The 312-unit apartment complex in Holbrook formerly owned by Sun...

The 312-unit apartment complex in Holbrook formerly owned by Sun Lakes Development Corp. Credit: Tom Lambui

The former operator of a 312-unit apartment complex in Holbrook has agreed to settle claims it engaged in discrimination against the source of a prospective tenant’s income.

Saddle Rock Apartments LLC and Sun Lakes Development Corp., both based in North Merrick, agreed to pay $30,000 following a complaint filed by Long Island Housing Services regarding the townhouse apartments at 1000 Saddle Rock Rd.

LIHS, a housing nonprofit based in Bohemia, filed the complaint following a fair housing test it conducted in 2021. Fair housing testers working with the nonprofit posed as potential tenants who planned to use Section 8 Housing Choice Vouchers to pay their rent. The testers were told the complex did not accept those vouchers.  

That encounter represented evidence of source of income discrimination, LIHS said, in which a housing provider treats potential tenants differently despite their intent to use a lawful form of income to pay rent. New York State and Suffolk County human rights laws prohibit such discrimination. Other forms of income that are covered include Social Security, disability and child support payments.

“If you’re paying the rent, you’re paying the rent. It really doesn’t matter the method,” said Ian Wilder, executive director of LIHS. “But in this case they said some version of [they] don’t take vouchers, which is unacceptable."

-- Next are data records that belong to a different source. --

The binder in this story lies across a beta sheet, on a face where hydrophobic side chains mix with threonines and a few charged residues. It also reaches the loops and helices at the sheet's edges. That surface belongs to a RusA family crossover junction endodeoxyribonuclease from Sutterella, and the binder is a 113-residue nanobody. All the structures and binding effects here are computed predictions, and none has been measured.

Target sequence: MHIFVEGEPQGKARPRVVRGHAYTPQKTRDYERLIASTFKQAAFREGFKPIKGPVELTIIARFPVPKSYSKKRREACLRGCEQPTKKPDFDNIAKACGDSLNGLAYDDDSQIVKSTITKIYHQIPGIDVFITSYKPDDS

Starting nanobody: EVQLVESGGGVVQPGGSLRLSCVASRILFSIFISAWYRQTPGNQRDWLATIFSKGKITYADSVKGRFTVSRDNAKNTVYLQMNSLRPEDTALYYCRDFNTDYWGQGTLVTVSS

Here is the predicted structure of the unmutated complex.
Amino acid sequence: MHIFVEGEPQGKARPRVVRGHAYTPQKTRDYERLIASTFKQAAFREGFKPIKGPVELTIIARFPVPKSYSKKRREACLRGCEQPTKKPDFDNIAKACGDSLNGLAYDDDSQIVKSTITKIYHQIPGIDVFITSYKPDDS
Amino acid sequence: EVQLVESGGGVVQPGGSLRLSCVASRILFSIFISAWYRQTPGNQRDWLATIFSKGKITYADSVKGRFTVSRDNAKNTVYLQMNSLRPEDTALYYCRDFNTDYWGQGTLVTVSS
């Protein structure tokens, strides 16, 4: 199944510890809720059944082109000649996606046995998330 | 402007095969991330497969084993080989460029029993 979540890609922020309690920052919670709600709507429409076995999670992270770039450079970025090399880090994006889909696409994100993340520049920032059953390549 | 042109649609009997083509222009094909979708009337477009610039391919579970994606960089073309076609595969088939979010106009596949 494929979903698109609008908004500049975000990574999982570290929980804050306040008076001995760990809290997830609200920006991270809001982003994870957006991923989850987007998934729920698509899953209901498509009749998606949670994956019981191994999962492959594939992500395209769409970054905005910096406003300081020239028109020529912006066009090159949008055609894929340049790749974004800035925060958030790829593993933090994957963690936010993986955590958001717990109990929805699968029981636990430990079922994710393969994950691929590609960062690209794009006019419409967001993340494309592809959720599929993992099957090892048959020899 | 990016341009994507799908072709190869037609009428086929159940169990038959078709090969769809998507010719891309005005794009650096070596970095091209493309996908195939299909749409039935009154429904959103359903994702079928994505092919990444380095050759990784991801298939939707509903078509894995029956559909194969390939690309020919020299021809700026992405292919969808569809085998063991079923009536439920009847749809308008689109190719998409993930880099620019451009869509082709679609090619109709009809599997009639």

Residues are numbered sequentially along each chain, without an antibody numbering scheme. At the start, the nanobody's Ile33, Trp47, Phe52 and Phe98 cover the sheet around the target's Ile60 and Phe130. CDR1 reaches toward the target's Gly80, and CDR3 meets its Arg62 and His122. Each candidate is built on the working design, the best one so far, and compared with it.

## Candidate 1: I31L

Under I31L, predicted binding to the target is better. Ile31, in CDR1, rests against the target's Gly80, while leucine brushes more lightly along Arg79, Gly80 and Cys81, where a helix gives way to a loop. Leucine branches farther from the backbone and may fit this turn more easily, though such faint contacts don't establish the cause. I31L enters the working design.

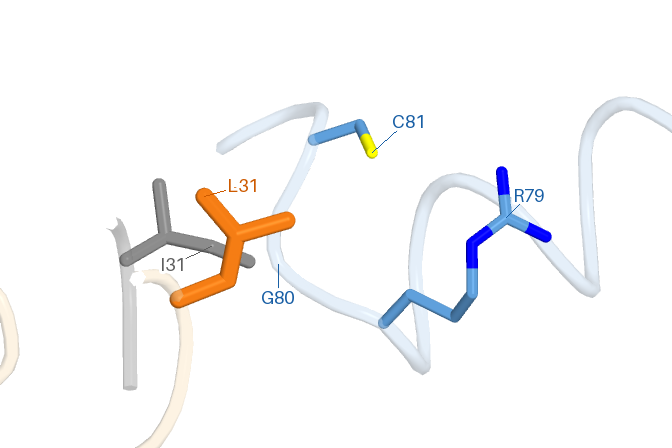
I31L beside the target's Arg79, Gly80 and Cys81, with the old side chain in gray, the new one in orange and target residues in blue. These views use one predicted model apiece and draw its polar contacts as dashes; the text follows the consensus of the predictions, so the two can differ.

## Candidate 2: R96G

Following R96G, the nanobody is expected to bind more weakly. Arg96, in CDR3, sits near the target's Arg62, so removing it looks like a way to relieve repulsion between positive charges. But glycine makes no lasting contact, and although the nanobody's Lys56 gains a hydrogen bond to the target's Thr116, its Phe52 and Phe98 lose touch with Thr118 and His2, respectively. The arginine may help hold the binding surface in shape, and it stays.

Sun Lakes Development no longer owns the complex. Last year, it sold the Holbrook development and a 66-unit complex in Bohemia to Fairfield Properties for $160.7 million. Fairfield did not own the complex at the time of the fair housing test and was not involved in the settlement, Wilder said.

Attorneys for Saddle Rock and Sun Lakes declined to comment on the settlement Thursday.

Wilder said the settlement will help supplement the grant funding it receives and will support future fair housing investigations.

The settlement is the latest example of an apartment operator discriminating against potential tenants using housing vouchers to pay their rent. LIHS entered settlements with Renaissance Management in November and Brookwood Apartments in August over source of income discrimination.

In April, Manhattan-based Housing Rights Initiative sued 11 local real estate brokers and landlords, alleging they told fair housing testers that they wouldn’t be able to use housing vouchers.

“It’s still too often,” Wilder said. “Housing providers don’t seem to have educated themselves that there’s a source of income law that’s been in both [Long Island] counties for about a decade.”

Wilder said he plans to propose that municipal governments ask housing providers to adopt a standard set of fair housing policies, or provide their own, when they issue rental permits. An additional step would be to require housing providers undergo training in fair housing policies in the same way real estate agents are required. 

“I find it very hard to understand how there could be pushback on saying you agree to policies that lay out what the law is for you,” Wilder said.